The legal regulation is based on the principle of payment for the licence agreement; this principle does not, however, apply without exception, since the parties may expressly agree that the licence is granted to the acquirer gratuitously (Section 49(1) and 49(2) of the Copyright Act). The amount of remuneration may also be agreed depending on the revenues from the exploitation of the licence. In relation to the author’s remuneration, the provision of Section 49(6) of the Copyright Act cannot be omitted: “If the remuneration is not determined depending on the revenues from the exploitation of the licence and is so low that it is in obvious disproportion to the profit from the exploitation of the licence and to the significance of the work for achieving such profit, the author has the right to appropriate additional remuneration, unless otherwise agreed.”

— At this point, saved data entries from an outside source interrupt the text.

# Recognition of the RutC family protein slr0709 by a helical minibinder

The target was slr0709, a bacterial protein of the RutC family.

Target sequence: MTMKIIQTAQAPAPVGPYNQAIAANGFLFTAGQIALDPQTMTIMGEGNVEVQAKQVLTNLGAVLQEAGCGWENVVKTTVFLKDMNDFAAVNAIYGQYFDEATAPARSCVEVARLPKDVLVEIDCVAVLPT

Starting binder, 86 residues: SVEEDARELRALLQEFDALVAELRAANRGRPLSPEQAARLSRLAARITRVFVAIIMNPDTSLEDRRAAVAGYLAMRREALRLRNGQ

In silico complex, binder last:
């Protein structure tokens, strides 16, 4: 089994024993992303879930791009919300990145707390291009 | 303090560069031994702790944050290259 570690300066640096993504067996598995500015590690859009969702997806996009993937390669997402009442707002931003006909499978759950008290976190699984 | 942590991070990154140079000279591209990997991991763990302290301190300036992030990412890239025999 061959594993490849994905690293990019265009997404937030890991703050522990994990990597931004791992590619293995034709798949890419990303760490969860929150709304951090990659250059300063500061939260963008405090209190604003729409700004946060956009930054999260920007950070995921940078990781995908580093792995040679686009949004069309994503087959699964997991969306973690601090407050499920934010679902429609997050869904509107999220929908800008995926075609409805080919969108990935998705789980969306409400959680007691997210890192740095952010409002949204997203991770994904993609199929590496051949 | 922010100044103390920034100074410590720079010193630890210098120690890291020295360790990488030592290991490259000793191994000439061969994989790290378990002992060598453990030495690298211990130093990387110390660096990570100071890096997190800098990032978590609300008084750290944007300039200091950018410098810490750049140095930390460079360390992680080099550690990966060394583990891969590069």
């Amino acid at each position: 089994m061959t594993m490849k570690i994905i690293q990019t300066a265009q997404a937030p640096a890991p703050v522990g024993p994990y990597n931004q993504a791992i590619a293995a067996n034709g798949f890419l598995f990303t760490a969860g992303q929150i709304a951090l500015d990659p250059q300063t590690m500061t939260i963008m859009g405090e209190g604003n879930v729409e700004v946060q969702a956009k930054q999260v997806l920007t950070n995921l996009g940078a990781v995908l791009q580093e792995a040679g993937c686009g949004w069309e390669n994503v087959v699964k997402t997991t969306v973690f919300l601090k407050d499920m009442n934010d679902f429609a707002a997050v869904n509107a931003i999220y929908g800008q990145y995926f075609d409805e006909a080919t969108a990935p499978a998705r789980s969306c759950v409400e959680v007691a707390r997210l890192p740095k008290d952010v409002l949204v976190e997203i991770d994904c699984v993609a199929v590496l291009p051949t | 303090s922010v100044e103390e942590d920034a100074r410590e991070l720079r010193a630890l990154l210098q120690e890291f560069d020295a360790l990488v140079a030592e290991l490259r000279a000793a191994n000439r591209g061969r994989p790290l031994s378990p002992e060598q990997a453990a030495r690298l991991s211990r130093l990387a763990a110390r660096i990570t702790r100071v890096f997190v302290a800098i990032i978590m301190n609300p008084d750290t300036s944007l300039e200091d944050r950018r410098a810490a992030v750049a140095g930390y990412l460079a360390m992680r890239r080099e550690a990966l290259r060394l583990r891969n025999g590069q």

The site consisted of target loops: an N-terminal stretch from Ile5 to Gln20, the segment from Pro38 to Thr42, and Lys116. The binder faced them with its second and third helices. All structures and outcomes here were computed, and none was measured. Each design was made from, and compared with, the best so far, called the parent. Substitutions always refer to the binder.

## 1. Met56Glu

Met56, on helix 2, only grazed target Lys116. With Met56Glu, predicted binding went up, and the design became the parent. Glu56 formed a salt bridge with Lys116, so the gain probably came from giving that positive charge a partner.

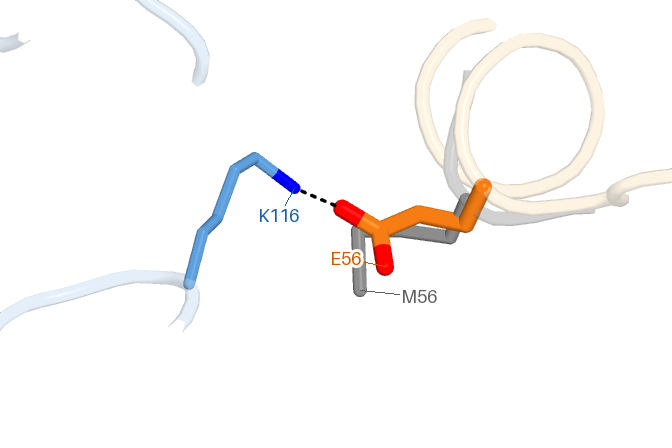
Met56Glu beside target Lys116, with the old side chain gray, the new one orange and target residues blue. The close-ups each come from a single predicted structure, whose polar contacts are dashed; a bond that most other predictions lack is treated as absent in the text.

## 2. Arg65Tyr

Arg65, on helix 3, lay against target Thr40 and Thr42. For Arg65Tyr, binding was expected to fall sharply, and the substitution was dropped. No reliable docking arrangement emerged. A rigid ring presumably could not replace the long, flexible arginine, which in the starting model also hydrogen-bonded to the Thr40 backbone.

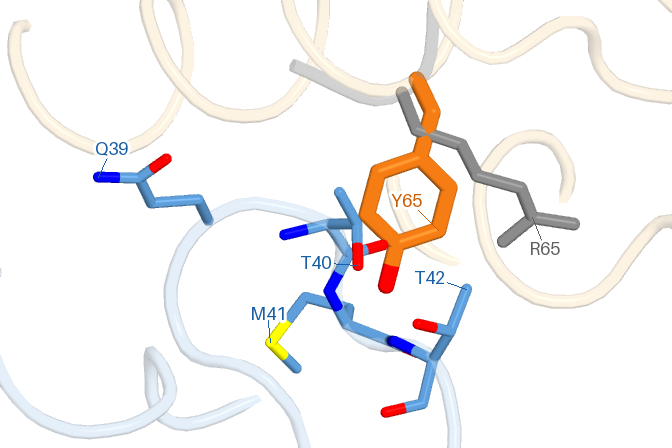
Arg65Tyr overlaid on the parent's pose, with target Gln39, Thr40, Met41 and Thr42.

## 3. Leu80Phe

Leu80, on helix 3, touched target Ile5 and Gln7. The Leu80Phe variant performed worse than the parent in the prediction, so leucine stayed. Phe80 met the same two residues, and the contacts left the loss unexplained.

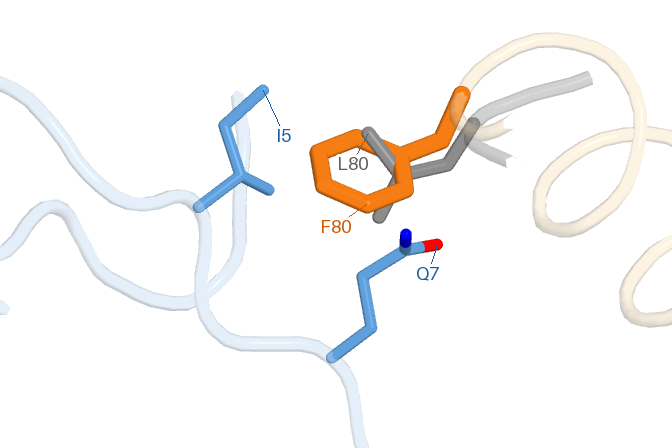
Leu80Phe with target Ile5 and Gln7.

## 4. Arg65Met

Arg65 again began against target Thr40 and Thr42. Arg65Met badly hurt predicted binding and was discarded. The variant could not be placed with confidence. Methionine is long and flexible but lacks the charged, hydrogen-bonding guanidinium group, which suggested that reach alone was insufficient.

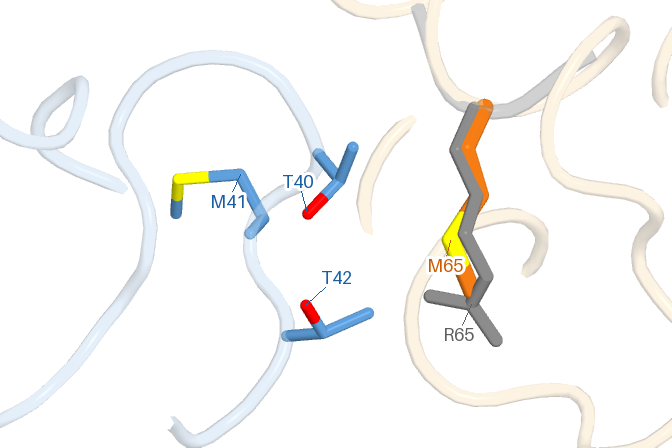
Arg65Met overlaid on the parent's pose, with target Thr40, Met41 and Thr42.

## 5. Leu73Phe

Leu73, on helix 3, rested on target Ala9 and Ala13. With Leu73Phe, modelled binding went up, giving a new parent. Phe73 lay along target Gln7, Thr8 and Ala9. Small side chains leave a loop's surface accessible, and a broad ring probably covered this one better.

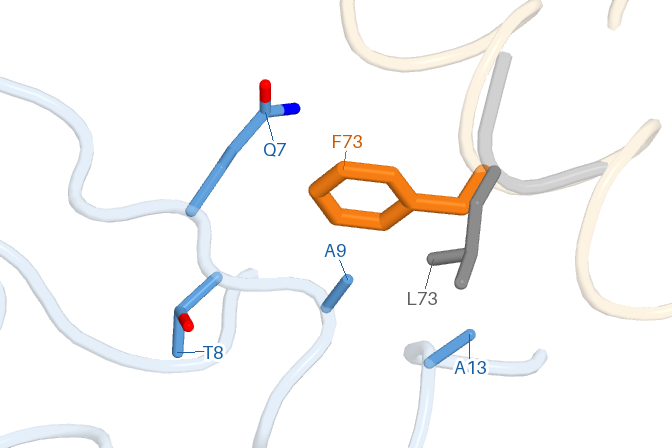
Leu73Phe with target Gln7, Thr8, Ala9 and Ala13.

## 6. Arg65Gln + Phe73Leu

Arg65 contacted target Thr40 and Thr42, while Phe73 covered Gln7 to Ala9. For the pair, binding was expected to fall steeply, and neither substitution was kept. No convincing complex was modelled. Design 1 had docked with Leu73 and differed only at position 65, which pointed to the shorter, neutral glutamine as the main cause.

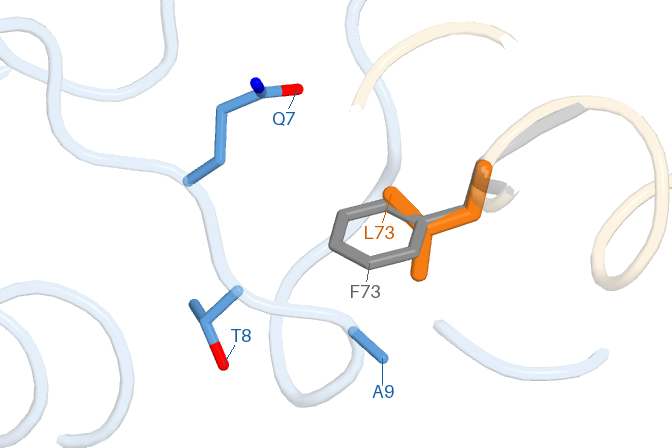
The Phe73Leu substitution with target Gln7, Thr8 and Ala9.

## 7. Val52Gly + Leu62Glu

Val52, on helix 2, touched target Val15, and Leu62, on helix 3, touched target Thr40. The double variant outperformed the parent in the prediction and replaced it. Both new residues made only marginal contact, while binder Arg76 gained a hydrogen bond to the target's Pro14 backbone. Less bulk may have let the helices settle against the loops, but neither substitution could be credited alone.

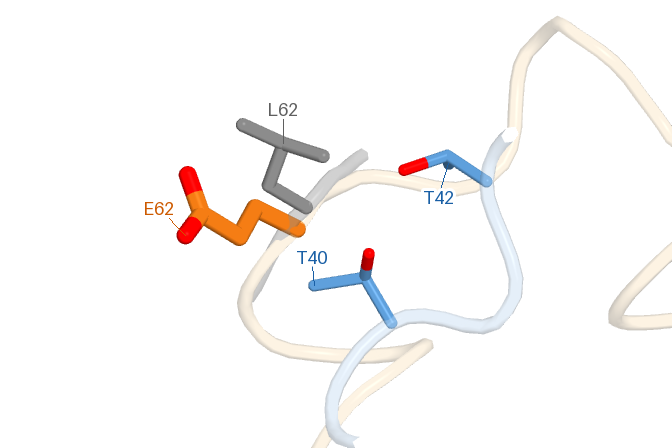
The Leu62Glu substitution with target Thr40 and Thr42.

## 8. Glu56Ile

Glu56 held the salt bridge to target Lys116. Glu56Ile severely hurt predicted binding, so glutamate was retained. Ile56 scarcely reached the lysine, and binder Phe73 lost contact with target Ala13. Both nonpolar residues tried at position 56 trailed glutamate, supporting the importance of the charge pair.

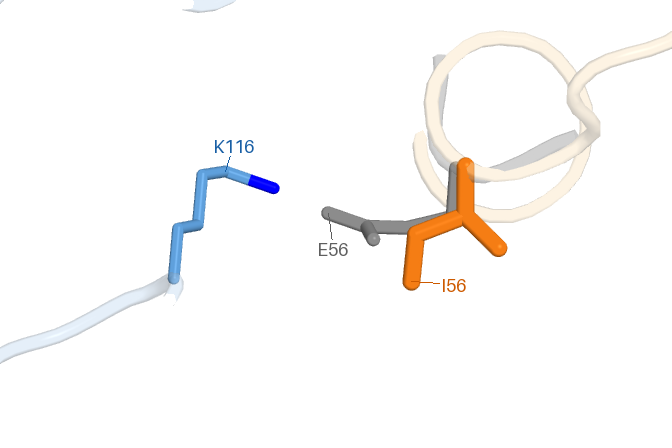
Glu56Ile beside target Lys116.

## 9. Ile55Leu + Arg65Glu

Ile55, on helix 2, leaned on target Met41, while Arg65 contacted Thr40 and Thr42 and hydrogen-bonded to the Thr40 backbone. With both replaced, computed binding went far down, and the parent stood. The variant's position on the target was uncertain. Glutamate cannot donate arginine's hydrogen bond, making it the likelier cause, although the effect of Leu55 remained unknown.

In the case where it is expressly agreed so in the licence agreement, the acquirer may grant sub-licences, i.e. conclude contracts with other persons on the granting of authorisation to exercise the right to use the software. The legal regulation of the licence agreement in Sections 46 to 56 of the Copyright Act shall apply to sub-licences by analogy.
In the case where the Copyright Act does not contain direct regulation, it is appropriate to pay attention to whether the licence agreement is a commercial obligatory relationship and is therefore governed by Part Three of the Commercial Code or whether the regulation of the Civil Code applies. In the case of an agreement that the obligatory legal relationship is governed by the Commercial Code pursuant to Section 262 of the Commercial Code, it is necessary to bear in mind the fact that if “such agreement tends to worsen the legal position of a party to the contract who is not a businessperson, it is invalid” (Section 262(1) of the Commercial Code). Likewise, regulation concerning consumer contracts cannot be contractually excluded.
Finally, one cannot forget the situation where the software provided does not have the characteristics agreed in the contract - the software has defects. For this case it is appropriate that the software be specified as precisely as possible in the licence agreement, with the recommendation that this extensive specification be part of the contract in the form of an annex. In the case where a warranty has been agreed (unilaterally provided) for the software provided, the legal relations are governed primarily by this warranty. On the contrary, cases may be contentious where a warranty for the software was not provided or where the warranty does not cover certain situations in asserting liability for defects; this issue, however, far exceeds the scope of this article.
This text was translated from Czech to English using an AI translator.